TASK DETAILS: Across all entries below, how many lines include "best"? Answer with the number alone.

PROVIDED ENTRIES:
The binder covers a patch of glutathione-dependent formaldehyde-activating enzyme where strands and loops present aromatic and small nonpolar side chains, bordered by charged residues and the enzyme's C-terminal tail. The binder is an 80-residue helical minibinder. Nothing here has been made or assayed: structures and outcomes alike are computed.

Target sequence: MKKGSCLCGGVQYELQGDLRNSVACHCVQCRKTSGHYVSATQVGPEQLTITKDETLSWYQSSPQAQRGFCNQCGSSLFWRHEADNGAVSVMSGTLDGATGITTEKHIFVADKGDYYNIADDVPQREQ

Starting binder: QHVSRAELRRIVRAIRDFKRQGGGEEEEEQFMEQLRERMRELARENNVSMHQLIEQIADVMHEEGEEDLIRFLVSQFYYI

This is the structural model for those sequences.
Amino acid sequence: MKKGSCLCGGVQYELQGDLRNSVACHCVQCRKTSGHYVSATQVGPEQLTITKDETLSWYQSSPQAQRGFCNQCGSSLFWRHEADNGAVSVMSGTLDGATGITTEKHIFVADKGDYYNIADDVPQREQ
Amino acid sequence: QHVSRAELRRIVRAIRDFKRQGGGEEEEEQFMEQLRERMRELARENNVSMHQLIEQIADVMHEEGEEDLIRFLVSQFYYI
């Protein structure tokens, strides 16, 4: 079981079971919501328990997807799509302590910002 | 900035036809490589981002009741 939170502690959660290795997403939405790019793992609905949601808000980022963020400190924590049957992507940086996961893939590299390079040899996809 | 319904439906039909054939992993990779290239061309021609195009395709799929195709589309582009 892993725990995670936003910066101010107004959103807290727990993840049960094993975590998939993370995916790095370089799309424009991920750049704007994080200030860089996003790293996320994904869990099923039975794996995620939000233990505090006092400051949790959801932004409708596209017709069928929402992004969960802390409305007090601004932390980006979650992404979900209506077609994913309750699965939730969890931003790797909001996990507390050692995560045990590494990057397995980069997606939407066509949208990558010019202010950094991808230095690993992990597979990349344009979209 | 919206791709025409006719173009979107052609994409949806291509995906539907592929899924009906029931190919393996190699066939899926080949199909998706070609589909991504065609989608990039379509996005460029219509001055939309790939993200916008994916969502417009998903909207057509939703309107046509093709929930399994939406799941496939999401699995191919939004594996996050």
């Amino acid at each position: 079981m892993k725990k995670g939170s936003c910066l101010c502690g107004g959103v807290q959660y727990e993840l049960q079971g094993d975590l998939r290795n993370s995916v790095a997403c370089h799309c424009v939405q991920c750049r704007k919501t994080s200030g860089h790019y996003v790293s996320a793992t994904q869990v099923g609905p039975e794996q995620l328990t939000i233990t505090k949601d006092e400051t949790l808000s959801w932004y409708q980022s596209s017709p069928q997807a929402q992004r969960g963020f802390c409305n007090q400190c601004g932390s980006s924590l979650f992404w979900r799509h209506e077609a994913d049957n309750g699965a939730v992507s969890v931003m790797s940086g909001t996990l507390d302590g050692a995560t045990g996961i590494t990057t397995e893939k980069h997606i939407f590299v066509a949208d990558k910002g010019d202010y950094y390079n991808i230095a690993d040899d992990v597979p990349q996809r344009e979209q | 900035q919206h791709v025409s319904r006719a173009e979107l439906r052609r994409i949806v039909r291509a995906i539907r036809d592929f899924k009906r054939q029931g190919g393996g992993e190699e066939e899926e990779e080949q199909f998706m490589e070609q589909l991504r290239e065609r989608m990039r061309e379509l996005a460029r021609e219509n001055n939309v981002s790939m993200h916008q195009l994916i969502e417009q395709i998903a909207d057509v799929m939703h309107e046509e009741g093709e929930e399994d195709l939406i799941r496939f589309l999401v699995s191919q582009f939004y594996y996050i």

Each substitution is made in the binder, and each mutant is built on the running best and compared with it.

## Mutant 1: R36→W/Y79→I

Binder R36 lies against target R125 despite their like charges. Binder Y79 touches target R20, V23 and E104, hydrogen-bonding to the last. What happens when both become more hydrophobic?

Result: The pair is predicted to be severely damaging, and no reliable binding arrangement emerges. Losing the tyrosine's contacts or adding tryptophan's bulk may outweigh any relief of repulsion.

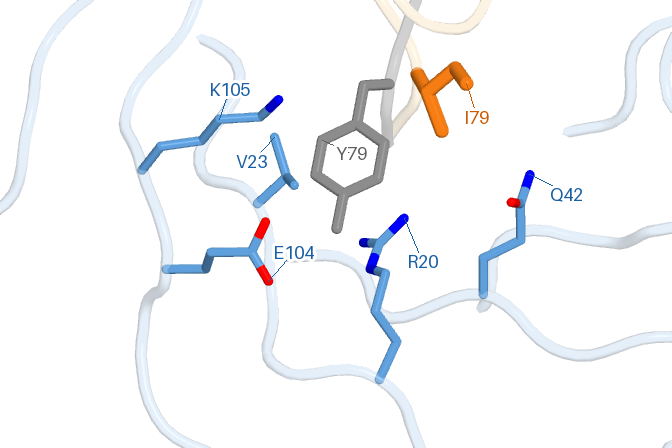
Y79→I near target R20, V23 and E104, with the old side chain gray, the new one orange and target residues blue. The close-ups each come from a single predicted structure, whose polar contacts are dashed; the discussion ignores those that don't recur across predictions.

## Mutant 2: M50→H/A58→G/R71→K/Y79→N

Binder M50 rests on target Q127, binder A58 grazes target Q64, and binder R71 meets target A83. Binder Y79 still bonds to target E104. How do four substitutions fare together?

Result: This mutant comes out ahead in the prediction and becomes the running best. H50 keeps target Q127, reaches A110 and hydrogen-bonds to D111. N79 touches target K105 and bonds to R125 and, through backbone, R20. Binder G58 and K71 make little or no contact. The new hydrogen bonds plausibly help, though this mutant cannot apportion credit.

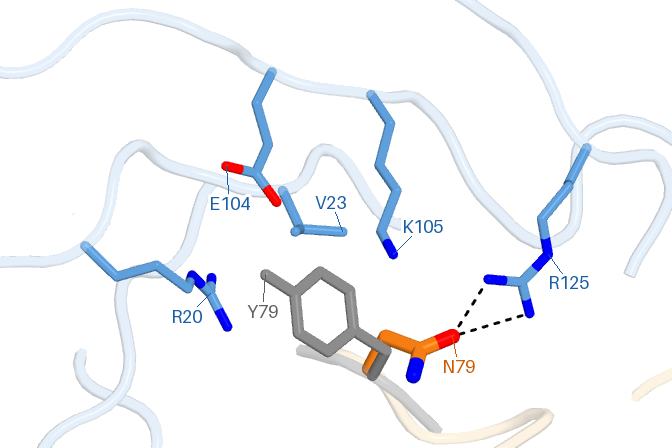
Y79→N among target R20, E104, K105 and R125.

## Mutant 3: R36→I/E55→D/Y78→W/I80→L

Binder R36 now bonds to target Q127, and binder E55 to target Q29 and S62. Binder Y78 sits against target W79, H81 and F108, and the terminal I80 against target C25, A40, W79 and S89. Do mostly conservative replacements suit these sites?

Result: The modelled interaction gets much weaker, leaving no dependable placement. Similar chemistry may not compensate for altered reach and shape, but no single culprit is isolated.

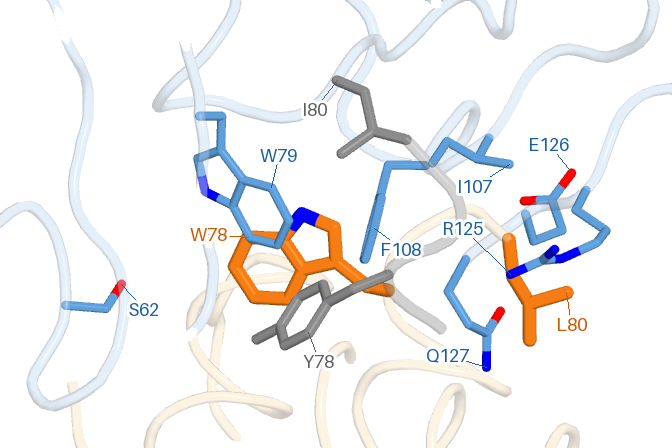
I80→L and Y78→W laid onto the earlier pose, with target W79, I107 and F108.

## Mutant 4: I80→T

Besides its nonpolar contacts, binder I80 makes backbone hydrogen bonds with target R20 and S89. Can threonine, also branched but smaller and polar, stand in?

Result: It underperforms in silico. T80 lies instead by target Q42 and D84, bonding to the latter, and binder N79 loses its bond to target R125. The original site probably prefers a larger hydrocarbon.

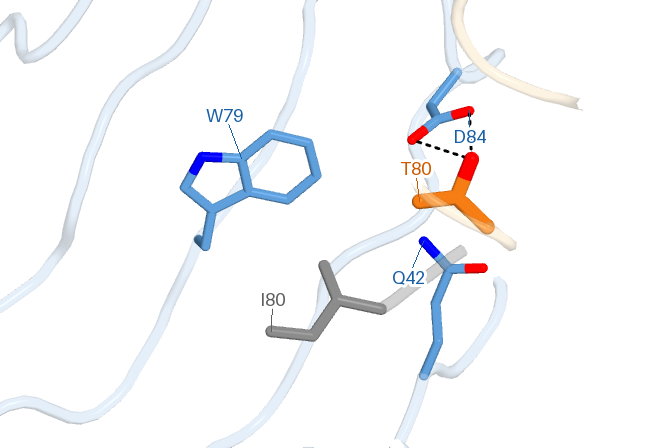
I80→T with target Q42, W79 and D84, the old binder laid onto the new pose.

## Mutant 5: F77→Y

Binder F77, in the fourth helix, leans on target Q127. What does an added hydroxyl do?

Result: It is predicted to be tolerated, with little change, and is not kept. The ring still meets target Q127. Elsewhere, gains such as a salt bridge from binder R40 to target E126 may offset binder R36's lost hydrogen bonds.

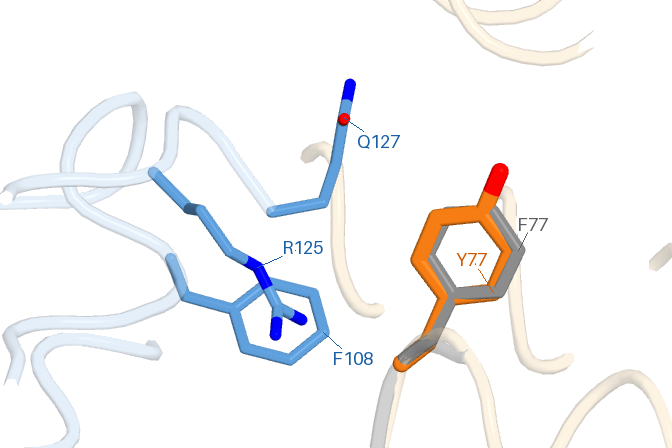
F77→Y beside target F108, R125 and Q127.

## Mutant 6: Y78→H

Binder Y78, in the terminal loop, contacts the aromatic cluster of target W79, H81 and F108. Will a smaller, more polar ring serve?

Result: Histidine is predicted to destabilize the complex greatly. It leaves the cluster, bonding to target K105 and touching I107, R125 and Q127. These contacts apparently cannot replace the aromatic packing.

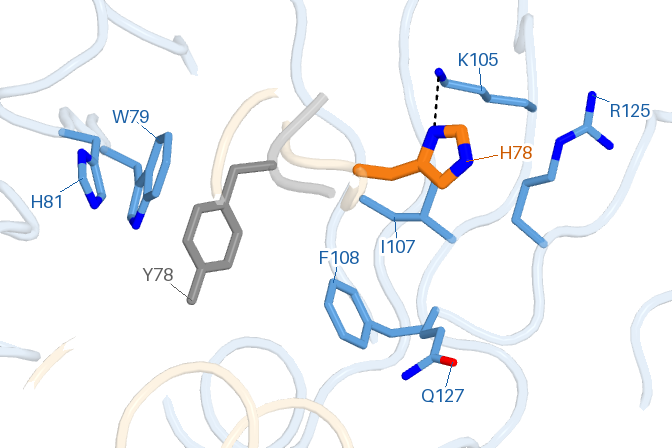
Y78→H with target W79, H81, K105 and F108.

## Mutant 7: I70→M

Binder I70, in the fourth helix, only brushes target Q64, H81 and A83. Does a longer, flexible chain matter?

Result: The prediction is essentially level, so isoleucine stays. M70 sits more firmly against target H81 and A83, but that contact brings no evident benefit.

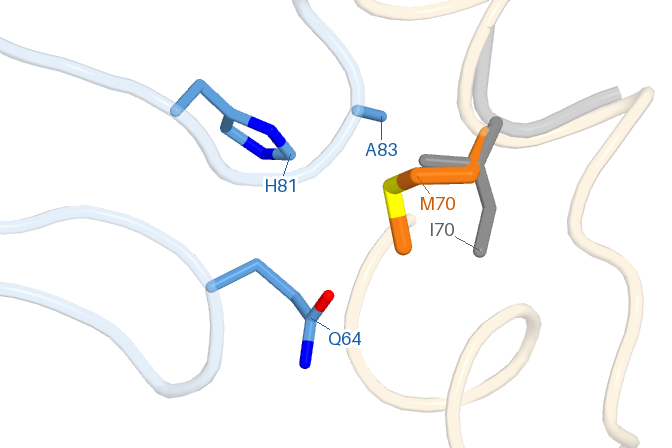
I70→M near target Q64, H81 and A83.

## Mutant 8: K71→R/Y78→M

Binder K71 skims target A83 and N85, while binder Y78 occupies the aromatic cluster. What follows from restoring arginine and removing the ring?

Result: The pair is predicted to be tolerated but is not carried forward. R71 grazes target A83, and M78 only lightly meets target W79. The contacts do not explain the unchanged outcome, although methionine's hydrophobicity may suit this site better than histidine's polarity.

WRITTEN RESPONSE: 2